It has been slow at work, for lack of a better word. We are all caught up and have no big projects until next week. We are trying to get a head, but it is hard to be motivated. I’m so use to the go-go feel.
I’ve officially stepped down and turned over my keys to the new manager Saturday……boy does it feel weird not to be able to have access to everything when needed. I’m kind a in limbo. The reason why I stepped down was to get more time at home to get things done with my online projects. If it wasn’t for that, I would stay in my position until I quit. Even though I’m no longer a “manager” I still have some of the “powers” so I can help out and my boss still confers with me. =) So that helps to stay useful. I’ve always been a hands on manager, working a long side my associates, but I’m also so use to delegating a lot and working on “manager” things. So it is a weird kind of limbo I’m existing in.

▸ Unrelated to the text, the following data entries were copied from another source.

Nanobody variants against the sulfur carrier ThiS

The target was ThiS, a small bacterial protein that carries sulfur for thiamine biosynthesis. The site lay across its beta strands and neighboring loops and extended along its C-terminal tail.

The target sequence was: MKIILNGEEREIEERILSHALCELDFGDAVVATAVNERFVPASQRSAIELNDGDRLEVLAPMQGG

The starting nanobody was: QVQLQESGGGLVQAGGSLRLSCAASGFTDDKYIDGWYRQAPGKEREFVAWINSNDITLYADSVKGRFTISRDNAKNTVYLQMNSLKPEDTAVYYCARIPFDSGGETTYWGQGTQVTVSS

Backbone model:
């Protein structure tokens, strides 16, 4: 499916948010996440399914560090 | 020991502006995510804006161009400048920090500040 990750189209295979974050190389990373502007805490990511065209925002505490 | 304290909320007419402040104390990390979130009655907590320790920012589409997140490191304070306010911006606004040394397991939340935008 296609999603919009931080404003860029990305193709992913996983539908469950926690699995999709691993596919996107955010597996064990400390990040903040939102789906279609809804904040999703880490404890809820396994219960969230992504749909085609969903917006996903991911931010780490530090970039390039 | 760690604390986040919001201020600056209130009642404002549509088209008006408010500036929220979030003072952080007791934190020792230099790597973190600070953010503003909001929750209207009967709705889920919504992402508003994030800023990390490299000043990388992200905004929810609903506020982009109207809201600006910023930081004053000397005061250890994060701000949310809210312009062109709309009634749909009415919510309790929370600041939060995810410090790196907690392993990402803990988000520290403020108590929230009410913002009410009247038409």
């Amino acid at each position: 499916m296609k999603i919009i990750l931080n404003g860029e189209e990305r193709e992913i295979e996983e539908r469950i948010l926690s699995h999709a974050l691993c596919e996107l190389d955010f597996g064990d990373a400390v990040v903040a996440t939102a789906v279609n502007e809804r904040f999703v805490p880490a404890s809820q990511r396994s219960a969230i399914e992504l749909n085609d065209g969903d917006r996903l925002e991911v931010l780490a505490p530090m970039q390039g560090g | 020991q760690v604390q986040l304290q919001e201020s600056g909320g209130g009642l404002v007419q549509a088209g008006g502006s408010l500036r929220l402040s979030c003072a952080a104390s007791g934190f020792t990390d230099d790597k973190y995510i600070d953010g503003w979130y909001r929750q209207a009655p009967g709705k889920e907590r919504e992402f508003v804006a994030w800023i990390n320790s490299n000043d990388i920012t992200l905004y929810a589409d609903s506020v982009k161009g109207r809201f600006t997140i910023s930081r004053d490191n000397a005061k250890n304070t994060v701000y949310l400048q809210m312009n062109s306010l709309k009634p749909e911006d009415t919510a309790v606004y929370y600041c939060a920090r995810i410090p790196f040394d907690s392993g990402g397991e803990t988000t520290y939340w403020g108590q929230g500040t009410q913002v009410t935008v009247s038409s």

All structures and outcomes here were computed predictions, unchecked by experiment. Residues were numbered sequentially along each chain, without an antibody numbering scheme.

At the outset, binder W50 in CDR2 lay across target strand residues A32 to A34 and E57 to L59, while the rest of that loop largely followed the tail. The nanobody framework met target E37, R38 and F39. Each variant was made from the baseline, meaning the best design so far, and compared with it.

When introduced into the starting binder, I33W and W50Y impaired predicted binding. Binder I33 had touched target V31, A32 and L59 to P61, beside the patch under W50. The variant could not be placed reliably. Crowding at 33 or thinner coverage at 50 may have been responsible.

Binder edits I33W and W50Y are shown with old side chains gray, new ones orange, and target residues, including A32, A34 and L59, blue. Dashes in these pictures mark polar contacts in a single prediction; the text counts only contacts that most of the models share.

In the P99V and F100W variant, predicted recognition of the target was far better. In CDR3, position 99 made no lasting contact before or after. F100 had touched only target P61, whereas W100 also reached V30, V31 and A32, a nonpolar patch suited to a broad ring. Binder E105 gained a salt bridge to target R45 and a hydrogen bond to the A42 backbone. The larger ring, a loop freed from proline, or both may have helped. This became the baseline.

I talked to the surgery center today….no jewelry of any kind, make up, loose clothing, and no food, water, mints, meds…not a thing after midnight. Which sucks in the fact that I’m one that really needs her breakfast in the morning. =( On a positive note, I was able to keep my nails and still use my dark eye popping colors….so I got a fill and a pedicure….I went with turquoise and pink. I was in a greenish type of mood. =) I keep missing with my fingers……so use to having my rings.
I’m so not looking forward to them poking me tomorrow looking for a vein. Then there is the drugs that they use to knock me out…..oh well, if my feet are hell lot better off…..
I have a ton of work I need to attack. See you on the other side.